(Saved data entries)
——
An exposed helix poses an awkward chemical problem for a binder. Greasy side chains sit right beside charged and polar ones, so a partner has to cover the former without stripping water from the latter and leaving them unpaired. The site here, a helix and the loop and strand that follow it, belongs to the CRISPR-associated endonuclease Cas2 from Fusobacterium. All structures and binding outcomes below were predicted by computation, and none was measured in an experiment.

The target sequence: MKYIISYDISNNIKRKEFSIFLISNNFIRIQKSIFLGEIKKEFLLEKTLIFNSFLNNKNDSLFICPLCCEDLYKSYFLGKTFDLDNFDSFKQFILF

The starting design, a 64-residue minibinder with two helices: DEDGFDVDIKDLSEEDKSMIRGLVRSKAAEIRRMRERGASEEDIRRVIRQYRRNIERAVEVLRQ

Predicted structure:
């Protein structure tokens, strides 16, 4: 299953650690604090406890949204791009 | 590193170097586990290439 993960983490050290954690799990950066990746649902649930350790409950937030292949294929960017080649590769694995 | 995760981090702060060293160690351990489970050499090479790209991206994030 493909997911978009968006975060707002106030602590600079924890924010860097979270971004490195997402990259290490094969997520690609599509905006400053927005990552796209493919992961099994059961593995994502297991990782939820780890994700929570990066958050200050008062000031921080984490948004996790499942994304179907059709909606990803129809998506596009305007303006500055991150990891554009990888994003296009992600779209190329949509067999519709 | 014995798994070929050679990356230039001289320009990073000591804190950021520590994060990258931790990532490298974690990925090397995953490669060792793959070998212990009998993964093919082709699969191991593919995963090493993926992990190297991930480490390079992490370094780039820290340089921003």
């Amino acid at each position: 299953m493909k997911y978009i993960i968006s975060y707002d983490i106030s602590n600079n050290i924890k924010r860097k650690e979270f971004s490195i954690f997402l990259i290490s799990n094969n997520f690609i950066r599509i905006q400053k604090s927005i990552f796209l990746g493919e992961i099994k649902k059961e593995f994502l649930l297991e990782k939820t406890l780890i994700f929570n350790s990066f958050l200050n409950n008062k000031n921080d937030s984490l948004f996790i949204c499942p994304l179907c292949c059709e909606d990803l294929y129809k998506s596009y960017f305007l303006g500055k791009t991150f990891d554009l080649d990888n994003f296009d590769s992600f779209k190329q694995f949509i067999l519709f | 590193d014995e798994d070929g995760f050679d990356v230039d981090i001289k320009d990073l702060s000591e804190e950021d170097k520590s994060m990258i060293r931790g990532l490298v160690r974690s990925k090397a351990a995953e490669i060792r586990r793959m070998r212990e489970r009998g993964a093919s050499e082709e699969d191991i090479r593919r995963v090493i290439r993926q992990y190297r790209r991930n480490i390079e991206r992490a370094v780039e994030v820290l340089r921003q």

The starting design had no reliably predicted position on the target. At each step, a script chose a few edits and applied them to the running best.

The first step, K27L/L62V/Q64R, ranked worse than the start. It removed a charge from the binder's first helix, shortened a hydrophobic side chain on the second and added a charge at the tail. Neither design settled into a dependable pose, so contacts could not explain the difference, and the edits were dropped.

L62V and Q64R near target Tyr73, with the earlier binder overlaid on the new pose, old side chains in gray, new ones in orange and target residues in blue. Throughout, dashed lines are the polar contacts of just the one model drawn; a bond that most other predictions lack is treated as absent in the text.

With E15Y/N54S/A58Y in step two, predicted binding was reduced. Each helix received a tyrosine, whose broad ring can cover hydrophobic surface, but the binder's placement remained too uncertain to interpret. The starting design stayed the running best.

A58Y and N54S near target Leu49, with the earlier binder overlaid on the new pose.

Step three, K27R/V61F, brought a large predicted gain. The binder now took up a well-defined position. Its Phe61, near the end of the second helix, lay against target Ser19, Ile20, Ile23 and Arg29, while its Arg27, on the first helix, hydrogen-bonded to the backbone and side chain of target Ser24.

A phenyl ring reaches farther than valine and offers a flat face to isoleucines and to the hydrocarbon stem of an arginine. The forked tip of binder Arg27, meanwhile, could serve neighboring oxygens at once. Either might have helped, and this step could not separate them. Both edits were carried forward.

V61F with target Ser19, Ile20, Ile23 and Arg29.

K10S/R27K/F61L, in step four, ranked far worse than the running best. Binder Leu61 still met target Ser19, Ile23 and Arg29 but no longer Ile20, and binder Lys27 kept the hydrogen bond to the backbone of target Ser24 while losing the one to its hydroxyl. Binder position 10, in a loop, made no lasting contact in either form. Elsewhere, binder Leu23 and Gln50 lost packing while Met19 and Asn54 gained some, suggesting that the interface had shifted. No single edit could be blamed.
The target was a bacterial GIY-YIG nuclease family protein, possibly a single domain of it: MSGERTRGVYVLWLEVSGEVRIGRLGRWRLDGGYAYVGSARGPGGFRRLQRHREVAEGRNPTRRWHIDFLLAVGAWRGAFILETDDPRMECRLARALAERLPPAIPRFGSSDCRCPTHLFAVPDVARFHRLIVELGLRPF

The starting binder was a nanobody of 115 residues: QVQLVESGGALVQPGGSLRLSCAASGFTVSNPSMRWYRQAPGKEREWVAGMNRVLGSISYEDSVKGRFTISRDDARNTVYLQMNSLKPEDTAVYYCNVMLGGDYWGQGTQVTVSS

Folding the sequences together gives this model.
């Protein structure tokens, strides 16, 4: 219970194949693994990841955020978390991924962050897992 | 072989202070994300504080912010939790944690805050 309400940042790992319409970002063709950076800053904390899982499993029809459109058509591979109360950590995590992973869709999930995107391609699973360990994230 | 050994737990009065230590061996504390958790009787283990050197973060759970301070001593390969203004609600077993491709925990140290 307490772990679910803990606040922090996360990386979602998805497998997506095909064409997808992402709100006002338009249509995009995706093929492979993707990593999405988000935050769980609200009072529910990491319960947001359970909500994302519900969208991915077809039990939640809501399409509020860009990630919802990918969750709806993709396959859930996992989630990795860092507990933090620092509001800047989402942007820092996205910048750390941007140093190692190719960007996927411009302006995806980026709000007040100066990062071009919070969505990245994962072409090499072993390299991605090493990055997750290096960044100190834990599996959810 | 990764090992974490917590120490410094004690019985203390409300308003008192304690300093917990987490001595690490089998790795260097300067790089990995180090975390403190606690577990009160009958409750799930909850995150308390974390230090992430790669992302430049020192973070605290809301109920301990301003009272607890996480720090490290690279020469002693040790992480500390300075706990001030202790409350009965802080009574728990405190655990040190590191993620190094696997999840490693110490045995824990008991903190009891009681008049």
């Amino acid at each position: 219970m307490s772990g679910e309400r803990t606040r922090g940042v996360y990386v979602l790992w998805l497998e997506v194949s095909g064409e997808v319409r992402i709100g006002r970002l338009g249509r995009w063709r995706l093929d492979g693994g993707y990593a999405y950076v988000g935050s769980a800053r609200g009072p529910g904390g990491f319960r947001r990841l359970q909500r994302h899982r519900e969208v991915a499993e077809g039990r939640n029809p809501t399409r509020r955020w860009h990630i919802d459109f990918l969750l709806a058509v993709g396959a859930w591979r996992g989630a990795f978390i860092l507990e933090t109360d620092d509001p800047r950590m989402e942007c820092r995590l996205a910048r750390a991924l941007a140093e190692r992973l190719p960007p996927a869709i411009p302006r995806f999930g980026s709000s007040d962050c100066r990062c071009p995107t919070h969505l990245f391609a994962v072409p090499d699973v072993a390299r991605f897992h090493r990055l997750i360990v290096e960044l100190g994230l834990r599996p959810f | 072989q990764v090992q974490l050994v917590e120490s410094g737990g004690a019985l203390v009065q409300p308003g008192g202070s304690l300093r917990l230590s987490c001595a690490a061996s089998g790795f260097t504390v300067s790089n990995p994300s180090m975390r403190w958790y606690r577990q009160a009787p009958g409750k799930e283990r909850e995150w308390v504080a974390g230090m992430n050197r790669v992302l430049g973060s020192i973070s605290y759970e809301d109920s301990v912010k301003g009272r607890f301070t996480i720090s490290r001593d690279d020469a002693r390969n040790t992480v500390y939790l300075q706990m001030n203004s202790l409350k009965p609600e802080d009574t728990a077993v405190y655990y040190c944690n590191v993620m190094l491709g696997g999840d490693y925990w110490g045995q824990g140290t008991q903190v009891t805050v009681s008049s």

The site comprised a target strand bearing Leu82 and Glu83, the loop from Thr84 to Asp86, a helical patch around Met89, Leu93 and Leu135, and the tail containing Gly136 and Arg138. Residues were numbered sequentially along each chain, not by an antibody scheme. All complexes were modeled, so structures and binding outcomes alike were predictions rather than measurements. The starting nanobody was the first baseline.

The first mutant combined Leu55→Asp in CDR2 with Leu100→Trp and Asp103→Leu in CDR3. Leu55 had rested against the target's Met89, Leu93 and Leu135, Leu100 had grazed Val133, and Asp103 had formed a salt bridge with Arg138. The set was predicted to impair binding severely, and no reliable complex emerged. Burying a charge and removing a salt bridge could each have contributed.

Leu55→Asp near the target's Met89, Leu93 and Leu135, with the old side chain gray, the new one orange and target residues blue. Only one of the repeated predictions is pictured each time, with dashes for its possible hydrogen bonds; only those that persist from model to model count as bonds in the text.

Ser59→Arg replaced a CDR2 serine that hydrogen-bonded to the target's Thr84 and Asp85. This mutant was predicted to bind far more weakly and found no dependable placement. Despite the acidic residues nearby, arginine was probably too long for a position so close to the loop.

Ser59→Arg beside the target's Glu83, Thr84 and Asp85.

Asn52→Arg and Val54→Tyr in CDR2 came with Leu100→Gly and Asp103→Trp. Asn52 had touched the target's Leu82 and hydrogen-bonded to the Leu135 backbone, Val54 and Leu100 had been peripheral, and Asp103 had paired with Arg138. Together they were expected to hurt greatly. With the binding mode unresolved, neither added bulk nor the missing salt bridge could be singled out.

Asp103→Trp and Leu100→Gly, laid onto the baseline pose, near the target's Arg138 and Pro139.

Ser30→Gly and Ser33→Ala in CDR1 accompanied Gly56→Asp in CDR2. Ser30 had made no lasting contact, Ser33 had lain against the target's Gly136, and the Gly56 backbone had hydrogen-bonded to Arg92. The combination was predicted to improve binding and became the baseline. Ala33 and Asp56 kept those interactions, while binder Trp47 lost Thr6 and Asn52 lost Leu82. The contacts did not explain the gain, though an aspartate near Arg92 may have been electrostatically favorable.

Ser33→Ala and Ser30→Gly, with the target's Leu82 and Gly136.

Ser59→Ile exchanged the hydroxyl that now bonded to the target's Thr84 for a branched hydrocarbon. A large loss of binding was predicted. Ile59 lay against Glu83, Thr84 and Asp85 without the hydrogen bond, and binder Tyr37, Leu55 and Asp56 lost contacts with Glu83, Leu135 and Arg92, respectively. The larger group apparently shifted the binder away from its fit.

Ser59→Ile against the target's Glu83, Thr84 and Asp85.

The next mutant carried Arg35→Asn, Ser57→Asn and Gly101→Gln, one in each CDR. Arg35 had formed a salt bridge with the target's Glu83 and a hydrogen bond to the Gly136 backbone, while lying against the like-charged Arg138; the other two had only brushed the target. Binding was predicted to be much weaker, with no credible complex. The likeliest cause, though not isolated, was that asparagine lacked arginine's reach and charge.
——
▸ **INSTRUCTIONS FOR THE TASK**:
Pull out the lines above in which the word "only" appears.

▸ **RESULT OF THIS EXERCISE**:
Leu55→Asp near the target's Met89, Leu93 and Leu135, with the old side chain gray, the new one orange and target residues blue. Only one of the repeated predictions is pictured each time, with dashes for its possible hydrogen bonds; only those that persist from model to model count as bonds in the text.
The next mutant carried Arg35→Asn, Ser57→Asn and Gly101→Gln, one in each CDR. Arg35 had formed a salt bridge with the target's Glu83 and a hydrogen bond to the Gly136 backbone, while lying against the like-charged Arg138; the other two had only brushed the target. Binding was predicted to be much weaker, with no credible complex. The likeliest cause, though not isolated, was that asparagine lacked arginine's reach and charge.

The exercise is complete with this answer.